(Dataset entries)
******************************
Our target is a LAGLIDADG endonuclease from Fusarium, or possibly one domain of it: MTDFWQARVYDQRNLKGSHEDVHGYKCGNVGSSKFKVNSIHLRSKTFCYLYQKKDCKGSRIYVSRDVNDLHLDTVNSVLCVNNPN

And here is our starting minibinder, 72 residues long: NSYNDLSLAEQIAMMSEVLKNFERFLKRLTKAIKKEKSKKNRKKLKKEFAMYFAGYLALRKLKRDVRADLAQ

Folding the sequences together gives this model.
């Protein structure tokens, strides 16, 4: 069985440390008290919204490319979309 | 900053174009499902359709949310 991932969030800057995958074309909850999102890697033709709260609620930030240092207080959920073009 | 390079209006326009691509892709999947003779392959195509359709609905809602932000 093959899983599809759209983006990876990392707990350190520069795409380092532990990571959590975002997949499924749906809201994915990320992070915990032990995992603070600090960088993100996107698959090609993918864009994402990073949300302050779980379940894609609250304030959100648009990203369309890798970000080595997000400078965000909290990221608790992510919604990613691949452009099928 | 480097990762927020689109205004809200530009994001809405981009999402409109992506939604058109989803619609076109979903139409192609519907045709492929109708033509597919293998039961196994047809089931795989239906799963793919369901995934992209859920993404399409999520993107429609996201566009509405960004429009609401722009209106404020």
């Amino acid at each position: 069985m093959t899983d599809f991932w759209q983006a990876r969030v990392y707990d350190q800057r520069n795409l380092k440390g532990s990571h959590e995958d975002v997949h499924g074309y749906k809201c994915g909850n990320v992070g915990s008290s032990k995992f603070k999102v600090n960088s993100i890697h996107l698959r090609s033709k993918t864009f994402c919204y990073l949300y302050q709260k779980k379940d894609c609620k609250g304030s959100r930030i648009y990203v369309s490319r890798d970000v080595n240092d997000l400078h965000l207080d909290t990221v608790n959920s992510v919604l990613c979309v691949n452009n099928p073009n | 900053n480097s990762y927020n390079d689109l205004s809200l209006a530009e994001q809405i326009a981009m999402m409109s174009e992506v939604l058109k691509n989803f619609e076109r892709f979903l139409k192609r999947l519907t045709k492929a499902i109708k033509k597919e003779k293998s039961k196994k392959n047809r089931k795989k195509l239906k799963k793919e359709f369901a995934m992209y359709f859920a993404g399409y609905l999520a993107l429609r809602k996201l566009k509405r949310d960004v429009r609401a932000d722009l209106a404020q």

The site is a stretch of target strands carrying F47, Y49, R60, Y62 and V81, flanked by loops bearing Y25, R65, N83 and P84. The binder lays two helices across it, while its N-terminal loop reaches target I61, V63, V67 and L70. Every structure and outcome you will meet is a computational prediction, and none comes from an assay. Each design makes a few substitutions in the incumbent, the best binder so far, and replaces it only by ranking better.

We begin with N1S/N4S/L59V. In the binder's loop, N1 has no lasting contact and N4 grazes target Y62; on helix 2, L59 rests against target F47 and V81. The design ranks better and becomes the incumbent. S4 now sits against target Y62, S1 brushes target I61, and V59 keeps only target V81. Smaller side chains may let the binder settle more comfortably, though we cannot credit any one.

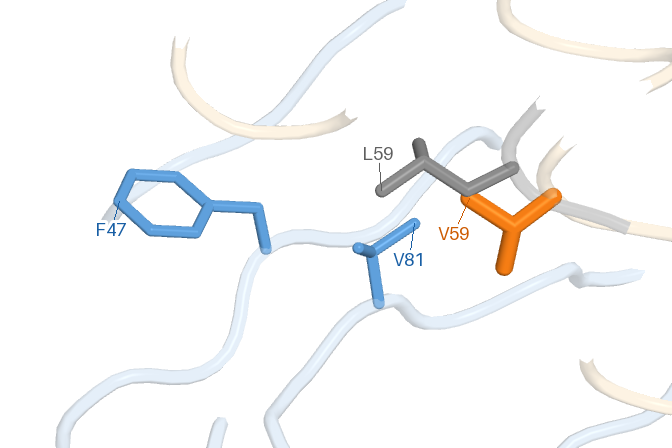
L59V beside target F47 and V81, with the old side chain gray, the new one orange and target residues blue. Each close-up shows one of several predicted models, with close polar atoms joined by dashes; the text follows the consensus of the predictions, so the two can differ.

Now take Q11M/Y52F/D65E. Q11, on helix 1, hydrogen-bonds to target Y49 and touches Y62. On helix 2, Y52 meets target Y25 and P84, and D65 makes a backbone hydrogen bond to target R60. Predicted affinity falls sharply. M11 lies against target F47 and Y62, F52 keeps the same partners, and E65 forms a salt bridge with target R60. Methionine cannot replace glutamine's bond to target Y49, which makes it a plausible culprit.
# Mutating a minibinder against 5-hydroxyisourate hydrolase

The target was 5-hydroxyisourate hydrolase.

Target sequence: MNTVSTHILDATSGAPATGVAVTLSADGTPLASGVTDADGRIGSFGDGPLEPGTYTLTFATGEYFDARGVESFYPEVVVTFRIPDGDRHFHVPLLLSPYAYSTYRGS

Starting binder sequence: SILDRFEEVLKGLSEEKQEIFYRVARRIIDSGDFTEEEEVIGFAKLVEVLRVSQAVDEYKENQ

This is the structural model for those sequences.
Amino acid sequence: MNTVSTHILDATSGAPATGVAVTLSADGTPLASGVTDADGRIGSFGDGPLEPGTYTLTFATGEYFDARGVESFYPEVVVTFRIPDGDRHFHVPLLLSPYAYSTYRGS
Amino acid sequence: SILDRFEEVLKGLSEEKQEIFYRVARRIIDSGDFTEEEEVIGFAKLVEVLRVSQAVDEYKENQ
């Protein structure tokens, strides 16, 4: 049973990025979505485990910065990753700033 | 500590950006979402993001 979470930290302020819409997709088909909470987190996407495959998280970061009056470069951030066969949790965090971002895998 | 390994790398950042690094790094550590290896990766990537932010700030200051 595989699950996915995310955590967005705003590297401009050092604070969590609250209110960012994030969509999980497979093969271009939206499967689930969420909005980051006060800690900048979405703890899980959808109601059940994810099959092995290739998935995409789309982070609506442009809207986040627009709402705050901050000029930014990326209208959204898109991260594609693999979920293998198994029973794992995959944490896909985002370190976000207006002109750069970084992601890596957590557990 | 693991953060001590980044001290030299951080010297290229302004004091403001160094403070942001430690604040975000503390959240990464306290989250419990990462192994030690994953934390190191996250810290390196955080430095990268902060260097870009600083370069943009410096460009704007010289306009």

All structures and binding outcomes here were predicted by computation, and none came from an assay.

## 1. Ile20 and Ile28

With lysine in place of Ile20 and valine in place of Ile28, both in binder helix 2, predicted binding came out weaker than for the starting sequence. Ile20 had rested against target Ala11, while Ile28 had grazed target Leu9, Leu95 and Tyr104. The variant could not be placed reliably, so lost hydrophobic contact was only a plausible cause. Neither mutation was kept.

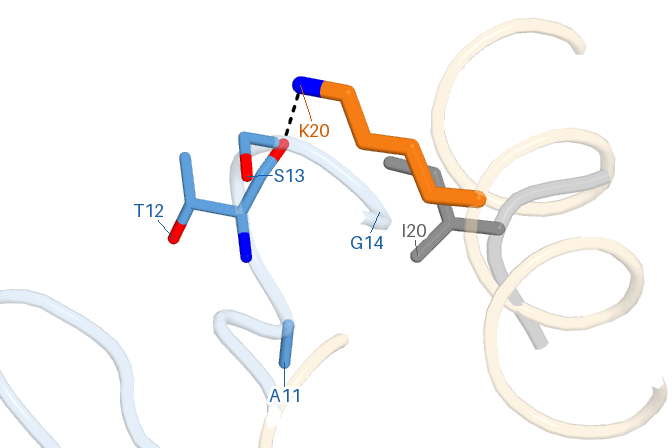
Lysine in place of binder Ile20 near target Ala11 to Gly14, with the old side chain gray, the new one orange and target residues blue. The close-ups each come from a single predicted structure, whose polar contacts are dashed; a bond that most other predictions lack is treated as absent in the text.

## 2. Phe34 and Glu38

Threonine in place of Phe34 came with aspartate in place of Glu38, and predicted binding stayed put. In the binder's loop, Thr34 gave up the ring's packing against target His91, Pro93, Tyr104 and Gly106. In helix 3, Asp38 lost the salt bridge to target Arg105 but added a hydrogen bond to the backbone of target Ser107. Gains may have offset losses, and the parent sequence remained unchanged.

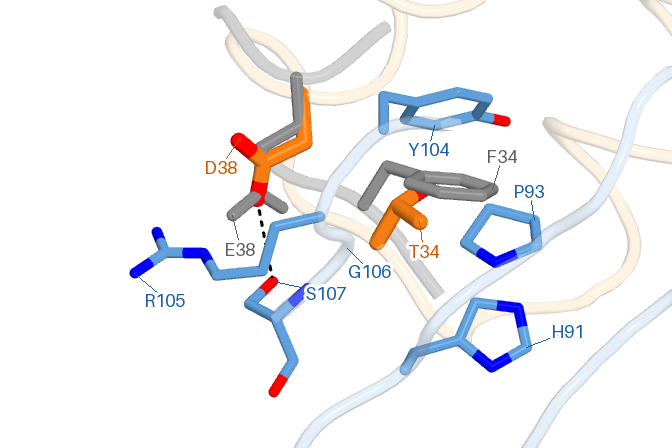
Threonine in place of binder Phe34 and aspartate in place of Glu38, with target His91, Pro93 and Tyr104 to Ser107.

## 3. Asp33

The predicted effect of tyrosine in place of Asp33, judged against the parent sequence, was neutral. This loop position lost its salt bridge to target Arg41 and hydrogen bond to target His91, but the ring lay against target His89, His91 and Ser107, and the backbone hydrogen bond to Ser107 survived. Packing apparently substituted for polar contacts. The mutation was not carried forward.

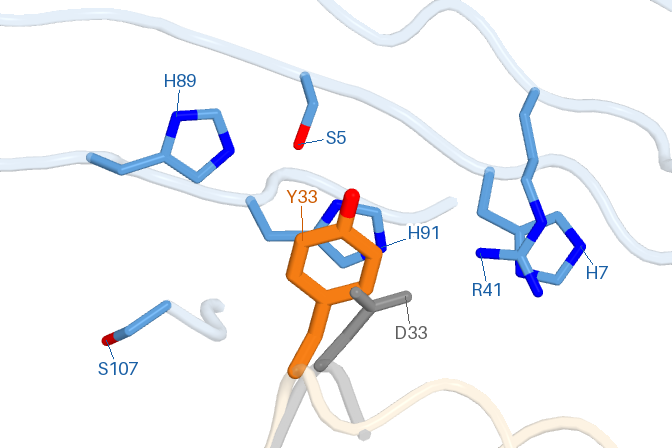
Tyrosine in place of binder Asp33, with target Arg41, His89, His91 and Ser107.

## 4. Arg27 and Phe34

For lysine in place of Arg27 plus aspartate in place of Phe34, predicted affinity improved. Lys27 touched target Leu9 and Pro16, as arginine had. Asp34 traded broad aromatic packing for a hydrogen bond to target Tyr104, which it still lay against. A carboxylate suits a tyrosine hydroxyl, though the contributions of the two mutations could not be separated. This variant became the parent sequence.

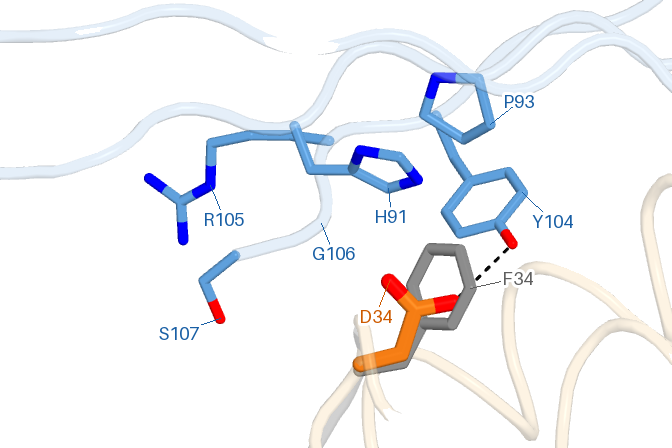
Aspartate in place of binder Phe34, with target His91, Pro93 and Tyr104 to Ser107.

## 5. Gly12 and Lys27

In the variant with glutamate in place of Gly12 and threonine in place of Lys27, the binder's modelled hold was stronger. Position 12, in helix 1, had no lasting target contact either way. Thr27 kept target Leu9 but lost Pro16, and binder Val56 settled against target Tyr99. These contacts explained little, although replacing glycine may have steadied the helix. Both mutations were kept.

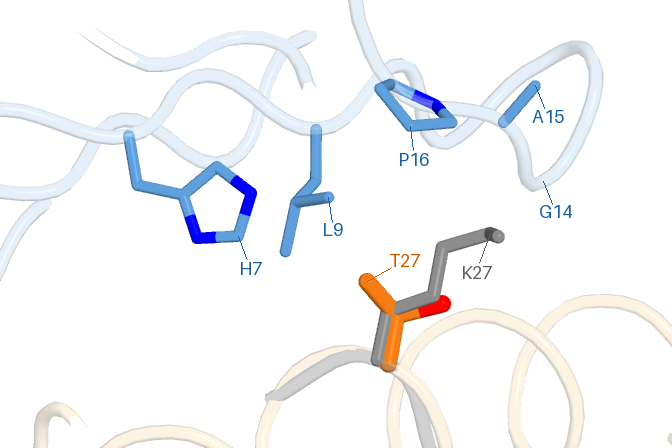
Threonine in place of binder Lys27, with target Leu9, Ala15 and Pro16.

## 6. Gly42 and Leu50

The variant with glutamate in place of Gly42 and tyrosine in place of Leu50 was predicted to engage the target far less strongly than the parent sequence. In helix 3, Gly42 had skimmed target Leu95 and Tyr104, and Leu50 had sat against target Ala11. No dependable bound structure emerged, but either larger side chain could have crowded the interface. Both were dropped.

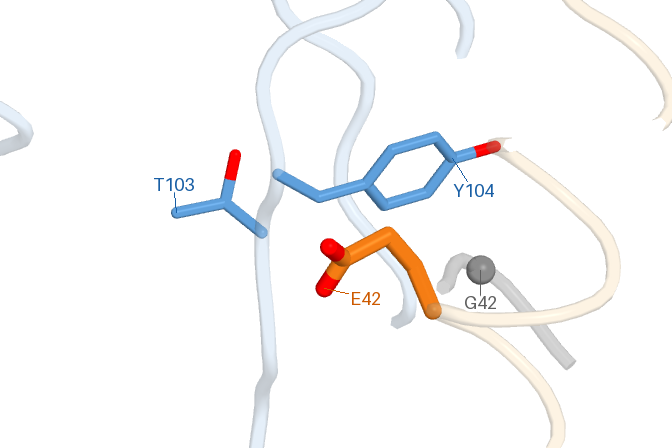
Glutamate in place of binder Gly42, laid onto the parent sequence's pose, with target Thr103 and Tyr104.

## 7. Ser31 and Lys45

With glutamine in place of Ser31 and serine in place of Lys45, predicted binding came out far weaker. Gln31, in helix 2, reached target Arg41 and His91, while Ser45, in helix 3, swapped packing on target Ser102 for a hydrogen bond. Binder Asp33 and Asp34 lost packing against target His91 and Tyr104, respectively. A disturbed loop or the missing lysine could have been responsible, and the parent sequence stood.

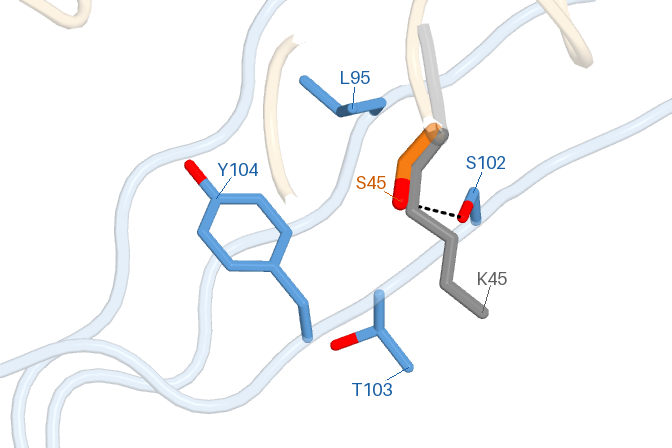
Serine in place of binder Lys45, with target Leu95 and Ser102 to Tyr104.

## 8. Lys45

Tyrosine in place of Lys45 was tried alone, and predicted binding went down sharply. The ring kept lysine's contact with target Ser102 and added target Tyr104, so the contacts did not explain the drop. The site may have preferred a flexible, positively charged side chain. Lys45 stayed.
******************************
● AIM OF THE TASK:
Repeat the records above line by line, from the first line through the line that contains "16, 4: 069985440390008290919204490319979309".

● YOUR RESPONSE:
Our target is a LAGLIDADG endonuclease from Fusarium, or possibly one domain of it: MTDFWQARVYDQRNLKGSHEDVHGYKCGNVGSSKFKVNSIHLRSKTFCYLYQKKDCKGSRIYVSRDVNDLHLDTVNSVLCVNNPN

And here is our starting minibinder, 72 residues long: NSYNDLSLAEQIAMMSEVLKNFERFLKRLTKAIKKEKSKKNRKKLKKEFAMYFAGYLALRKLKRDVRADLAQ

Folding the sequences together gives this model.
């Protein structure tokens, strides 16, 4: 069985440390008290919204490319979309 | 900053174009499902359709949310 991932969030800057995958074309909850999102890697033709709260609620930030240092207080959920073009 | 390079209006326009691509892709999947003779392959195509359709609905809602932000 093959899983599809759209983006990876990392707990350190520069795409380092532990990571959590975002997949499924749906809201994915990320992070915990032990995992603070600090960088993100996107698959090609993918864009994402990073949300302050779980379940894609609250304030959100648009990203369309890798970000080595997000400078965000909290990221608790992510919604990613691949452009099928 | 480097990762927020689109205004809200530009994001809405981009999402409109992506939604058109989803619609076109979903139409192609519907045709492929109708033509597919293998039961196994047809089931795989239906799963793919369901995934992209859920993404399409999520993107429609996201566009509405960004429009609401722009209106404020």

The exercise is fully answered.